# Assigned task
Print the data that follows exactly as it stands, from its first line through the line containing "In silico complex, binder", and stop there.

# Data extracts
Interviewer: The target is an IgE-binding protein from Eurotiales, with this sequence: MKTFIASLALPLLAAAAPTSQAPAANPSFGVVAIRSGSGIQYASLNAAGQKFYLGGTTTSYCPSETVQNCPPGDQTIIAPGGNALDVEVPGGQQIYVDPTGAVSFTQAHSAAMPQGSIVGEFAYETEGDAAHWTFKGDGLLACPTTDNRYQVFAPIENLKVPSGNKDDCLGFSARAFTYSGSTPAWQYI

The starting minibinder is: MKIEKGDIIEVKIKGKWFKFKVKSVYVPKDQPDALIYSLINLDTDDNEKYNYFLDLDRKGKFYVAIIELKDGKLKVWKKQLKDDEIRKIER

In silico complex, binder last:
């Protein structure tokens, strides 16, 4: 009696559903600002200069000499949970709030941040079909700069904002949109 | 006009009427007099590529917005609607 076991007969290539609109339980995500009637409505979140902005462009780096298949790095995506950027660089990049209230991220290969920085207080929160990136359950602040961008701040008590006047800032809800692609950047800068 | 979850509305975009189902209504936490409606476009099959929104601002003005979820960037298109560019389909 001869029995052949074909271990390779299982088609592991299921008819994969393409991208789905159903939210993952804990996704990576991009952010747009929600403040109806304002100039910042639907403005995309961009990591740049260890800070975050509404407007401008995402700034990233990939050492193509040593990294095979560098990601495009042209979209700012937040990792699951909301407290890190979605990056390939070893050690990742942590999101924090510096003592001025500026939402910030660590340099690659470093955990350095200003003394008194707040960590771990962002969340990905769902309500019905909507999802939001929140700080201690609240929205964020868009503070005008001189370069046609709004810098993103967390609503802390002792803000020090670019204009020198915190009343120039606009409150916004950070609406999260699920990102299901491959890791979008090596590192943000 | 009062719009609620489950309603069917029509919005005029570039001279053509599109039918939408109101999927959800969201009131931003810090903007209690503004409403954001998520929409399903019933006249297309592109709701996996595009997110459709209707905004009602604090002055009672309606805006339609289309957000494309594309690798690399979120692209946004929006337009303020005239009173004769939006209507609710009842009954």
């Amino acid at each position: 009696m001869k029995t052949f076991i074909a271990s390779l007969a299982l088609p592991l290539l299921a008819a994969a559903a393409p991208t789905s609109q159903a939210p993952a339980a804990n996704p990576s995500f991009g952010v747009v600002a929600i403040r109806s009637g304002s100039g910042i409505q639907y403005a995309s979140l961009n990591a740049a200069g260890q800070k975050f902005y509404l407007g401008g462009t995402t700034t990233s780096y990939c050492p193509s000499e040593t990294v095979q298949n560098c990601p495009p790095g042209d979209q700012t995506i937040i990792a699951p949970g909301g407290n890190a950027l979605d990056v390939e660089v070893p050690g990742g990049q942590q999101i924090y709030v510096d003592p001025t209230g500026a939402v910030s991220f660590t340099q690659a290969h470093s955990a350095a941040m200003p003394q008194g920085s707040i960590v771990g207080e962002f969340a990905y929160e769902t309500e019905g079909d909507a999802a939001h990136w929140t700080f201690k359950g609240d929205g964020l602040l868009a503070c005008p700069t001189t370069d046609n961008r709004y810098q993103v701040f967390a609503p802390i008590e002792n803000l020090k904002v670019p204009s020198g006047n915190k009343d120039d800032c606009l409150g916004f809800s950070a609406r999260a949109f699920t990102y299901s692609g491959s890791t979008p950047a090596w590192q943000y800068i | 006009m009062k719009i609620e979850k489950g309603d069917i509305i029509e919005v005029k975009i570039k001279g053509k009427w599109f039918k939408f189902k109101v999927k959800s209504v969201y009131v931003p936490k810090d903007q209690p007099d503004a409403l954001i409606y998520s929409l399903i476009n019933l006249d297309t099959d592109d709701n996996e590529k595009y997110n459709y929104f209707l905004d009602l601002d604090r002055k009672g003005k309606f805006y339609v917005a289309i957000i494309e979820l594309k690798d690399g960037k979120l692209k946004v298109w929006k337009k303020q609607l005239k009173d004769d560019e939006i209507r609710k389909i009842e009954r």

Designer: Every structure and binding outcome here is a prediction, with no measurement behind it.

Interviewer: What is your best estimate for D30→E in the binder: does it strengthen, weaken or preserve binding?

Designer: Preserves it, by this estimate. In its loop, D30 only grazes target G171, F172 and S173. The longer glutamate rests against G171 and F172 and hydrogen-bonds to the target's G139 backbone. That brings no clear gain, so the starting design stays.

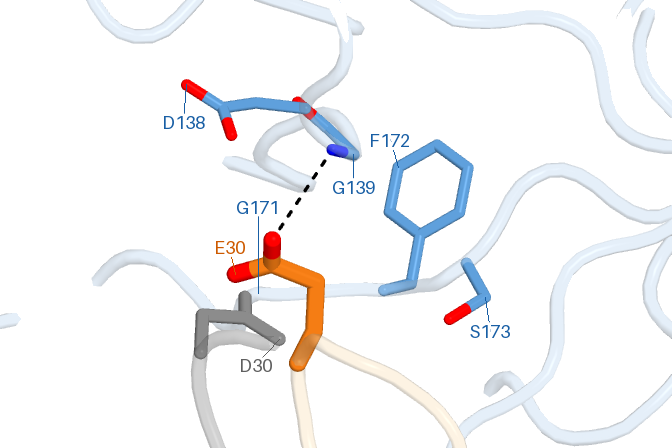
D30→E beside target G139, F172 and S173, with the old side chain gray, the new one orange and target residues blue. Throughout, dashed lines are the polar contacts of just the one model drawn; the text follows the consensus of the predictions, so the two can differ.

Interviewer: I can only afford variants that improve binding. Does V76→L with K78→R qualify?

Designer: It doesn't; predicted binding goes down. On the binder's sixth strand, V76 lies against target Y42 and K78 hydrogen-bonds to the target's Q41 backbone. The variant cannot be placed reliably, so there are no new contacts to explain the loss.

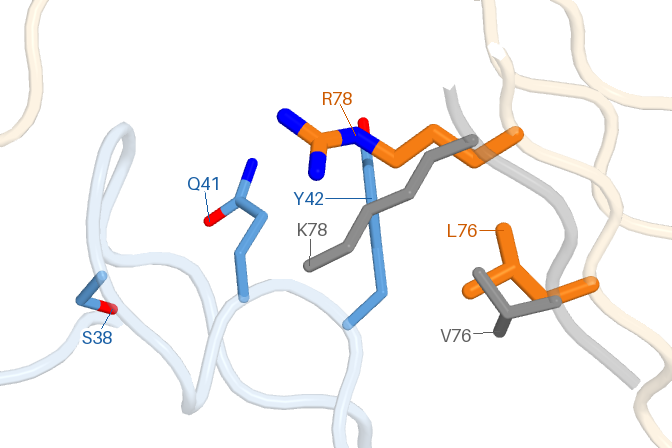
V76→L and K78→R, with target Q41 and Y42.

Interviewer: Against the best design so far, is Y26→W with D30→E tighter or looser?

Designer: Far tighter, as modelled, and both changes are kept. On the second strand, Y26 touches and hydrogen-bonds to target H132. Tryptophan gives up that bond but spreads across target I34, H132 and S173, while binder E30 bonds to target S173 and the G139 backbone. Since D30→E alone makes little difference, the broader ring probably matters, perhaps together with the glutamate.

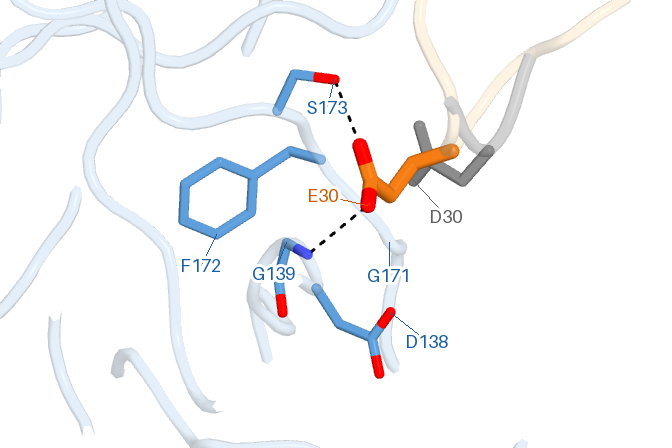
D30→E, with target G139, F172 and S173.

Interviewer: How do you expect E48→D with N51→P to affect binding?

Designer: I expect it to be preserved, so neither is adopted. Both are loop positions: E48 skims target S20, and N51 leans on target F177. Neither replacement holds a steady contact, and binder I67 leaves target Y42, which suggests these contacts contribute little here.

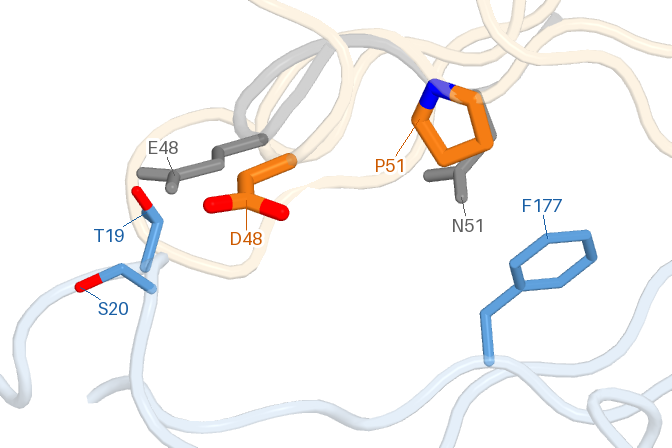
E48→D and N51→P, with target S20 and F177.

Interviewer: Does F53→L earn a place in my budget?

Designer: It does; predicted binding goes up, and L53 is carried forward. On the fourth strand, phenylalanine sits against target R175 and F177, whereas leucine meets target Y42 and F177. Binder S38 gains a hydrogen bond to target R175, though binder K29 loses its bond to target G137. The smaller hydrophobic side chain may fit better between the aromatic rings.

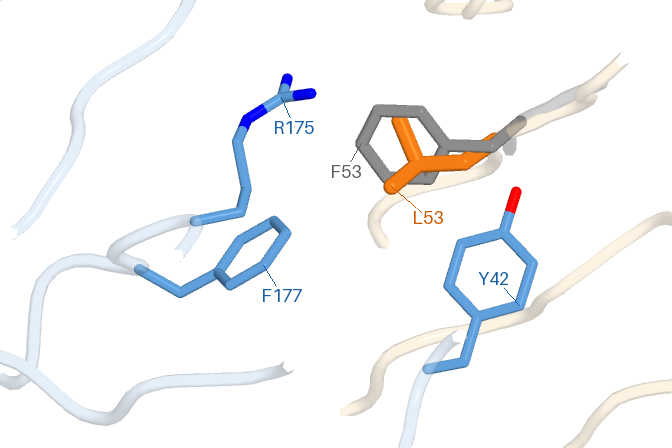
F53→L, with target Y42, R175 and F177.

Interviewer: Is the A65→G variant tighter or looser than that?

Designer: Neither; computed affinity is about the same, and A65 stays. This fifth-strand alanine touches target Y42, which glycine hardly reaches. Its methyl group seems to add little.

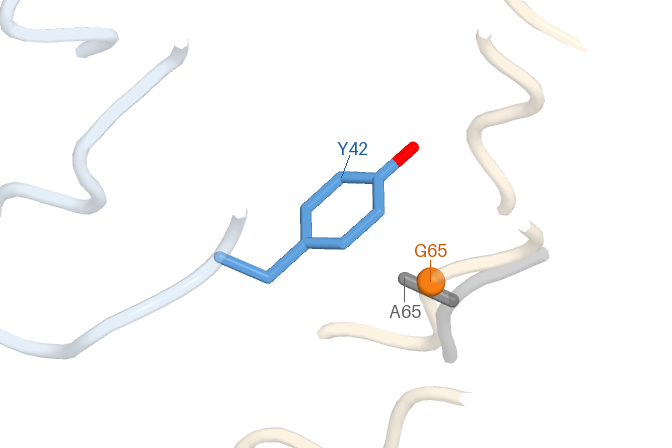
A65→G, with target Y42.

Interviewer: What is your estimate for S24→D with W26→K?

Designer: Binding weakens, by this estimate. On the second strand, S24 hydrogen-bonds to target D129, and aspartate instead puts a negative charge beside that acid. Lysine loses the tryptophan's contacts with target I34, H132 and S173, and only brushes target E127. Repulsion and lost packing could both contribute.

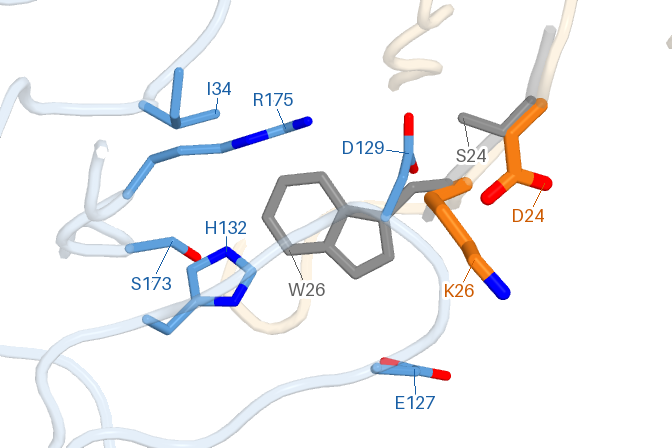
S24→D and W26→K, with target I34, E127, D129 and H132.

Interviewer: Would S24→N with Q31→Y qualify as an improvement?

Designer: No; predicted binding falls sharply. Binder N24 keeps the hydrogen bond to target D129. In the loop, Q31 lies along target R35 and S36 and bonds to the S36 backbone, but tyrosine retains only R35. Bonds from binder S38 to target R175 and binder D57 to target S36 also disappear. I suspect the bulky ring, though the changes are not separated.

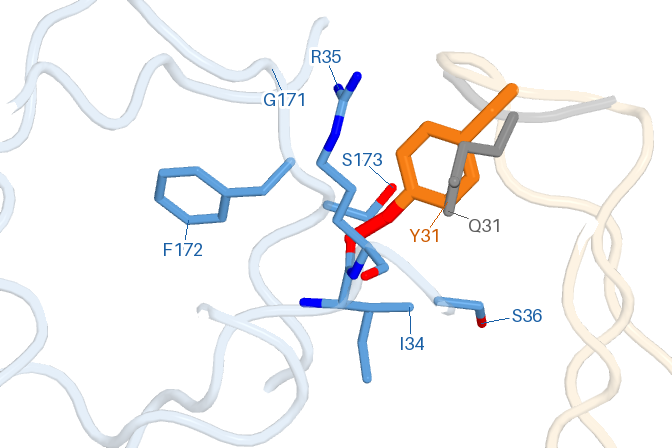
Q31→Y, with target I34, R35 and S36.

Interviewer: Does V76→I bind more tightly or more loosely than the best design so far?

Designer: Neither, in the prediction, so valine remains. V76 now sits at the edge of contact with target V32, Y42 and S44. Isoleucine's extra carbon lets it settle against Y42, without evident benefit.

# Output below
Interviewer: The target is an IgE-binding protein from Eurotiales, with this sequence: MKTFIASLALPLLAAAAPTSQAPAANPSFGVVAIRSGSGIQYASLNAAGQKFYLGGTTTSYCPSETVQNCPPGDQTIIAPGGNALDVEVPGGQQIYVDPTGAVSFTQAHSAAMPQGSIVGEFAYETEGDAAHWTFKGDGLLACPTTDNRYQVFAPIENLKVPSGNKDDCLGFSARAFTYSGSTPAWQYI

The starting minibinder is: MKIEKGDIIEVKIKGKWFKFKVKSVYVPKDQPDALIYSLINLDTDDNEKYNYFLDLDRKGKFYVAIIELKDGKLKVWKKQLKDDEIRKIER

In silico complex, binder last:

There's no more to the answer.